王维 赵学千 贾育松 李晋玉*

1.北京中医药大学东直门医院骨伤一区，北京 100700

2.北京中医药大学,北京 100029

绝经后骨质疏松症(postmenopausal osteoporosis,PMOP)属原发性骨质疏松症(osteoporosis，OP)的一种，一般发生在女性绝经后2年内，被视作一种多因素引起的年龄相关性慢性退行性病变，主要是由于绝经后女性卵巢功能减退，雌激素水平下降,致使由破骨细胞(osteoclast，OC)主导的骨吸收能力强于由成骨细胞(osteoblast，OB)主导的骨形成，造成骨代谢失衡，骨微结构破坏，骨量减少。

表观遗传学是指在DNA序列没有发生改变的情况下,基因功能发生可遗传的遗传信息变化,并最终导致可遗传的表型变化,而且这种改变在发育和细胞增殖过程中能稳定传递且具有可逆潜能[1]。表观遗传学的主要研究内容分为对基因转录过程中的调控和对转录后的调控两部分，具体包括DNA甲基化(DNA methylation)、组蛋白修饰(histone modification)、染色质重塑 (chromatin remodeling)和非编码RNA(non-coding RNA，ncRNA)调控等，能够产生基因组印记、母性影响、基因沉默、核仁显性、休眠转座子激活等效应[2]。

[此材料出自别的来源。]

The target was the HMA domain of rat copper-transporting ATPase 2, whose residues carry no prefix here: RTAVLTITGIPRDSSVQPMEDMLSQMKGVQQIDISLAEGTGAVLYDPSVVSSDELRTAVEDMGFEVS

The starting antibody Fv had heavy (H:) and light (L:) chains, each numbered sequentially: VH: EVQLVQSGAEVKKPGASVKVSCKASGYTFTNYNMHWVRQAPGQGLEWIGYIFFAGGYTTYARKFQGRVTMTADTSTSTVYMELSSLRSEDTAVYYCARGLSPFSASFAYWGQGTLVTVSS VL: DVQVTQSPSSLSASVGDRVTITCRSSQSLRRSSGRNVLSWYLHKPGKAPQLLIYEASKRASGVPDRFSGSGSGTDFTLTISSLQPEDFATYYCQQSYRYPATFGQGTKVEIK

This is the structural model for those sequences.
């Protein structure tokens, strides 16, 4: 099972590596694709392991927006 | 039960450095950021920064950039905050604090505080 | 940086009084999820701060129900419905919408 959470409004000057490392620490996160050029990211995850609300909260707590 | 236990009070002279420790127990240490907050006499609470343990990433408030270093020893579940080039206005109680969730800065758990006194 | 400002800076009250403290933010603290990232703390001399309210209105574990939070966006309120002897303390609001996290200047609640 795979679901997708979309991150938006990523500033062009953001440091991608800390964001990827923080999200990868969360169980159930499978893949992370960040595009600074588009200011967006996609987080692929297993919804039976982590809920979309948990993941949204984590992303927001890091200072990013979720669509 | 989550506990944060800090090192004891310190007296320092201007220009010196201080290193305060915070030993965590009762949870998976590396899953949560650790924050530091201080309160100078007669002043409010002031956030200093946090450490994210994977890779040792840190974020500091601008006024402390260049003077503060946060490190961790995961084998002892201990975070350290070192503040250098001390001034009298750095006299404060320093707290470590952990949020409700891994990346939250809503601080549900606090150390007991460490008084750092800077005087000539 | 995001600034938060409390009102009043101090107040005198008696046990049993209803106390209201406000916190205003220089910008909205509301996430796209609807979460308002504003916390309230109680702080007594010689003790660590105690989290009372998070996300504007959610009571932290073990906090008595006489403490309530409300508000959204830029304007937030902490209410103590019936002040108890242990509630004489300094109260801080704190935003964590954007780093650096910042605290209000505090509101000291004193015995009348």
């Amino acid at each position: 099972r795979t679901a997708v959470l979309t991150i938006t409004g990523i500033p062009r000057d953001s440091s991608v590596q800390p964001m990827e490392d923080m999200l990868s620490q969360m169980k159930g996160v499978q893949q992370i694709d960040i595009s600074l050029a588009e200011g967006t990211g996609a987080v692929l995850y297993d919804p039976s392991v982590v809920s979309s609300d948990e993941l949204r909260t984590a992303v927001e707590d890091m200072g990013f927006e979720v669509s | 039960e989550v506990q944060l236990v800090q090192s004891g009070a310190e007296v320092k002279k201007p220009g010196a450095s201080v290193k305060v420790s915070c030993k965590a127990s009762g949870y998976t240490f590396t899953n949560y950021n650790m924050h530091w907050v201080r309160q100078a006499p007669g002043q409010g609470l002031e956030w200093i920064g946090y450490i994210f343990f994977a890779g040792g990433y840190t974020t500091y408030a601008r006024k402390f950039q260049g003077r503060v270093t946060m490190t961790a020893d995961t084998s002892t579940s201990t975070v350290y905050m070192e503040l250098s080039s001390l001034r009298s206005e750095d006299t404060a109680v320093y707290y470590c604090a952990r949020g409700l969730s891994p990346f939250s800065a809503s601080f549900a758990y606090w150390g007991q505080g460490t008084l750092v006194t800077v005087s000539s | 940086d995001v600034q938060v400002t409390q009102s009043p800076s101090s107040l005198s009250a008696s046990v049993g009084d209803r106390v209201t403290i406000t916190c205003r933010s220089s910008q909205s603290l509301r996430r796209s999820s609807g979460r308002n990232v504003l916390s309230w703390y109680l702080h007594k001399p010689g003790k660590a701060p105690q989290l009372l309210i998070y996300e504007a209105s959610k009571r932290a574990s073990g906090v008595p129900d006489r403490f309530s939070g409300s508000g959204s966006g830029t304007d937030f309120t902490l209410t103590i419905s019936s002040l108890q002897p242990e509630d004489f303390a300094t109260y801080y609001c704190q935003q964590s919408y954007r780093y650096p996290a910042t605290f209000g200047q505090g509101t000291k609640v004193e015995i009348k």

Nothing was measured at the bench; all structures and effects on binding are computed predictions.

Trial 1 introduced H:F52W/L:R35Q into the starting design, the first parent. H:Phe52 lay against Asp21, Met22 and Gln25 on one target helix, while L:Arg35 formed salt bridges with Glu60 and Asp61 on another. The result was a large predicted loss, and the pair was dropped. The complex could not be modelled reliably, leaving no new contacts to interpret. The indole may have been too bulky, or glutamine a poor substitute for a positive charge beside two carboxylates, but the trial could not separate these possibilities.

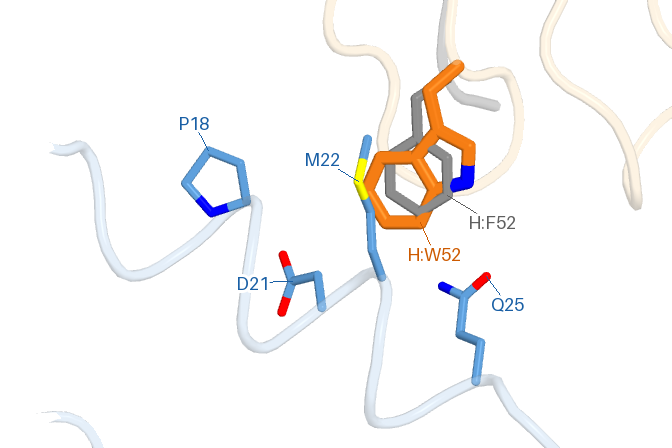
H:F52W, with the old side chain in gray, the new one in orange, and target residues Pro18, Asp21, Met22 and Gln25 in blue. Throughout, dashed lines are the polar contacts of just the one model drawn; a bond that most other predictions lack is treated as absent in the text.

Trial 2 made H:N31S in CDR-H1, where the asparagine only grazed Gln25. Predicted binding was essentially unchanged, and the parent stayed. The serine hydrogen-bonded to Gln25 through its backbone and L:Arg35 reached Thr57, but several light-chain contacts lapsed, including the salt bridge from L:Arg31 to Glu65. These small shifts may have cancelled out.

骨质疏松症是遗传、表观遗传和环境等多个因素共同作用的结果[3]。大量研究[4]证实了表观遗传学参与PMOP的发生发展，并且有学者认为与基础的遗传因素相比，表观遗传起到了更为关键的作用，其通过影响多条信号通路和相关调节蛋白的表达，参与改变各类骨细胞的分化命运。本文将从DNA甲基化、组蛋白修饰和非编码RNAs这三个方面综述表观遗传和绝经后骨质疏松症的关系。

1 DNA甲基化对绝经后骨质疏松症的影响机制

DNA甲基化过程是由S-腺苷甲硫氨酸提供甲基,经过DNA甲基转移酶 (DNMTs) 的催化形成5-甲基胞嘧啶,此过程主要发生于基因的胞嘧啶-鸟嘌呤 (CpG) 双核苷酸序列，并且可以通过DNA的复制而遗传。真核细胞内甲基化状态有三种:持续的低甲基化状态、诱导的去甲基化状态和高度甲基化状态。基因启动子区CpG 甲基化是抑制基因表达最常见的表观遗传现象之一。

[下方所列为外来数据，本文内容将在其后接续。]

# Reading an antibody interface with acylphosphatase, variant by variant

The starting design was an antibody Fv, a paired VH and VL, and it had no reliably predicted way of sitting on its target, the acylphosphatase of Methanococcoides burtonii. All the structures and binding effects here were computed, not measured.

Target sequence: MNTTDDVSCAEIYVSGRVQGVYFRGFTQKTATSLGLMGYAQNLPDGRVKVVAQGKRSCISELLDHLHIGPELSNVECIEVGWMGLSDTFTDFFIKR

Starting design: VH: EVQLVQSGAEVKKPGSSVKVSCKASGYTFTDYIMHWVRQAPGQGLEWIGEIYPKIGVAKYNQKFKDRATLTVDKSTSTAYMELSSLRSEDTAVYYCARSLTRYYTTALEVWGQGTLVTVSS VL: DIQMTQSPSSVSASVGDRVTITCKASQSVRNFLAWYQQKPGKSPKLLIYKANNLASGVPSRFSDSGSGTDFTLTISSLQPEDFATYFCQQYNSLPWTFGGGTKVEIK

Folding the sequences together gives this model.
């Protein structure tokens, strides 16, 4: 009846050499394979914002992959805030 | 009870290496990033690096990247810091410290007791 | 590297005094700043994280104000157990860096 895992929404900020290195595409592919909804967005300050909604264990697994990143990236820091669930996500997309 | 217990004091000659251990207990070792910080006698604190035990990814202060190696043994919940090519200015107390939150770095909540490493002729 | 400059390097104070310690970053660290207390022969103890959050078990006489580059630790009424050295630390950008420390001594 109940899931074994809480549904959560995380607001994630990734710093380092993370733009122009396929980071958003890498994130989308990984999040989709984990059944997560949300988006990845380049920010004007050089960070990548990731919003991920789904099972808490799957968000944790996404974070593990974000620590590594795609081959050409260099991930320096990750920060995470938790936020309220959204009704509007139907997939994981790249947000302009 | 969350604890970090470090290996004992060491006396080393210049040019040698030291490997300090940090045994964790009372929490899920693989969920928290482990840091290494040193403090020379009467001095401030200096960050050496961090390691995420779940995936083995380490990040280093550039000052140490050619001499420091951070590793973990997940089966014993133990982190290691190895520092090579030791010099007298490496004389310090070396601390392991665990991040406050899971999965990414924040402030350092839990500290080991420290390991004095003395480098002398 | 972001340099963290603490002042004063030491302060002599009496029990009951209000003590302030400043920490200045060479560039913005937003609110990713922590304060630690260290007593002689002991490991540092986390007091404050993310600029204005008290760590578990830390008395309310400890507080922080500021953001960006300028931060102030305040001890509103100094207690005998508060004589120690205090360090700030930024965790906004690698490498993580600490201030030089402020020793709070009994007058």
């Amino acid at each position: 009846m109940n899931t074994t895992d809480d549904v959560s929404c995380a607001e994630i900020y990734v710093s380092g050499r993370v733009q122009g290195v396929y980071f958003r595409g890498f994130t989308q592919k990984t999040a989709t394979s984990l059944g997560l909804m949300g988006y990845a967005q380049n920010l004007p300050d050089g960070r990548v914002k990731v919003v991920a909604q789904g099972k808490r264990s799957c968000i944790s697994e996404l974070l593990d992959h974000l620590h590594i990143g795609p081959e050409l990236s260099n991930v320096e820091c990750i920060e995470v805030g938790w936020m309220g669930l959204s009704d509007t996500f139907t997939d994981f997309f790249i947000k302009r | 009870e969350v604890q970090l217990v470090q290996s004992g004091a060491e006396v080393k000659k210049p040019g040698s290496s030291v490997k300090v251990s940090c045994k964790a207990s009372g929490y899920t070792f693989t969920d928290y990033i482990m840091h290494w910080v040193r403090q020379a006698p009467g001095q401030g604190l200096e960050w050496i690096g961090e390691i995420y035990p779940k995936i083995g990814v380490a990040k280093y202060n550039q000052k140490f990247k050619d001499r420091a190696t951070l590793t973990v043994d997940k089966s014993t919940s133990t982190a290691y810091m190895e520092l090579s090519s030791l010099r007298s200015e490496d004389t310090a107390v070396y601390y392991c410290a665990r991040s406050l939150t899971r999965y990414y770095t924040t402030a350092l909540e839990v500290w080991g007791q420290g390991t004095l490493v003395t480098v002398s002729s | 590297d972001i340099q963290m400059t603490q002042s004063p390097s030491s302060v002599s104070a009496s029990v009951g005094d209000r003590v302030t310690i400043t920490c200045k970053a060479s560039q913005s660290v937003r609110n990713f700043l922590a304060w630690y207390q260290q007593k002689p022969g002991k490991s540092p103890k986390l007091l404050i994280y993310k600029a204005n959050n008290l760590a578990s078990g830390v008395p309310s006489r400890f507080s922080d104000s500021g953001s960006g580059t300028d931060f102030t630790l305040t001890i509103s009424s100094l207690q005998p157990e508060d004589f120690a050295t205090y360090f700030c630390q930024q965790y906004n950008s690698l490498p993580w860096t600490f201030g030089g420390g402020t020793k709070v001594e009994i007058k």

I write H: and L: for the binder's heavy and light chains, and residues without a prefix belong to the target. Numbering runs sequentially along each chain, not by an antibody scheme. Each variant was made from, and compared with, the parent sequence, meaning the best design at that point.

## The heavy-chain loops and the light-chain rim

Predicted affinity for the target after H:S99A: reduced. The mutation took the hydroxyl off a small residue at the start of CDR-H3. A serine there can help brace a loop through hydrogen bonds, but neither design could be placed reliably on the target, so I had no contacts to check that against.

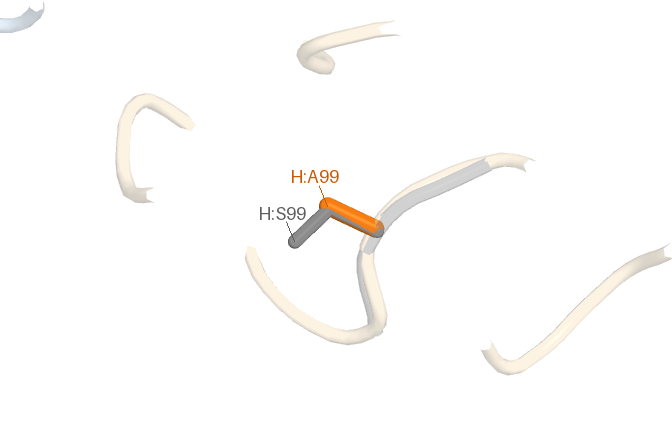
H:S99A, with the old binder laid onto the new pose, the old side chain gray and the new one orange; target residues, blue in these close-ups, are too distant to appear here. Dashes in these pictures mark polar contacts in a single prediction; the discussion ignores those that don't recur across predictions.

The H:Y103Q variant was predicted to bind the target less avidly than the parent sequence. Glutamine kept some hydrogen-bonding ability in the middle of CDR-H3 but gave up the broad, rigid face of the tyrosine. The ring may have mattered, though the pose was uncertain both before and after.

就围绝经期女性而言，激素水平改变和衰老会影响体内DNA甲基化程度。Sjur等[4]在POMP患者骨活检中，选取显著影响骨密度(bone mineral density，BMD)水平的基因进行甲基化分析，发现CpG甲基化数量最多的前4位转录物(MEPE,SOST,DKK1,WIF1)均为骨代谢抑制因子，认为骨代谢有关基因的CpG甲基化程度与BMD高低以及骨折风险相关。但在PMOP发病过程中，所涉及的基因DNA甲基化趋势的上调或下调，要取决于基因本身及其所在组织。

1.1 雌激素受体的DNA甲基化

雌激素受体(estrogen receptor,ER)广泛存在于各类骨细胞当中，不仅可以通过ER经典基因组效应等途径与雌激素结合发挥作用，还可作为雌激素转录因子发挥更多作用[5]。ER在雌激素介导下对于Wnt/β-catenin、BMP-smads、MAPK等多个成骨分化信号通路都具有调节作用[6-8]。研究[9]发现绝经后妇女体内Erα甲基化程度升高导致ER表达量下降，而ERα高甲基化可能与绝经期妇女血清同型半胱氨酸 (homocysteine,Hcy)升高有关。LV等[9]研究认为Hcy使ERα启动子A区甲基化程度升高从而抑制ERα表达。Hcy自身也可以通过增加OC活性、降低OB活性和直接作用于骨基质等途径参与骨代谢[10]。

1.2 调节因子的DNA甲基化

骨形成蛋白(BMP)是生长转化因子(TGF-β)的一种，其介导的BMP-Smads信号通路参与BMSCs向OB的分化增殖及骨细胞矿化等方面。在BMPs之中，BMP2调节成骨分化能力最强[11]。当BMP2参与成骨分化时，会使启动子Cpg岛去甲基化，BMP2表达活性增强，进而调控通路下游参与骨形成基因如Dlx5、Runx2、Osterix的表达。Mehrun等[12]通过RT-PCR得出在病理状态下，BMP2启动子高甲基化会使BMP2的转录活性下降，造成骨形成减弱。然而关于BMP2表观修饰改变具体机制尚不清楚。Matsumoto等[7]发现BMPs家族另一具有骨特异性的成员BMP4，在MC3T3-E1细胞中受到雌激素调节后敏感性上调，进而影响成骨分化。故绝经期后雌激素水平骤降可能改变BMPs的表观修饰状态。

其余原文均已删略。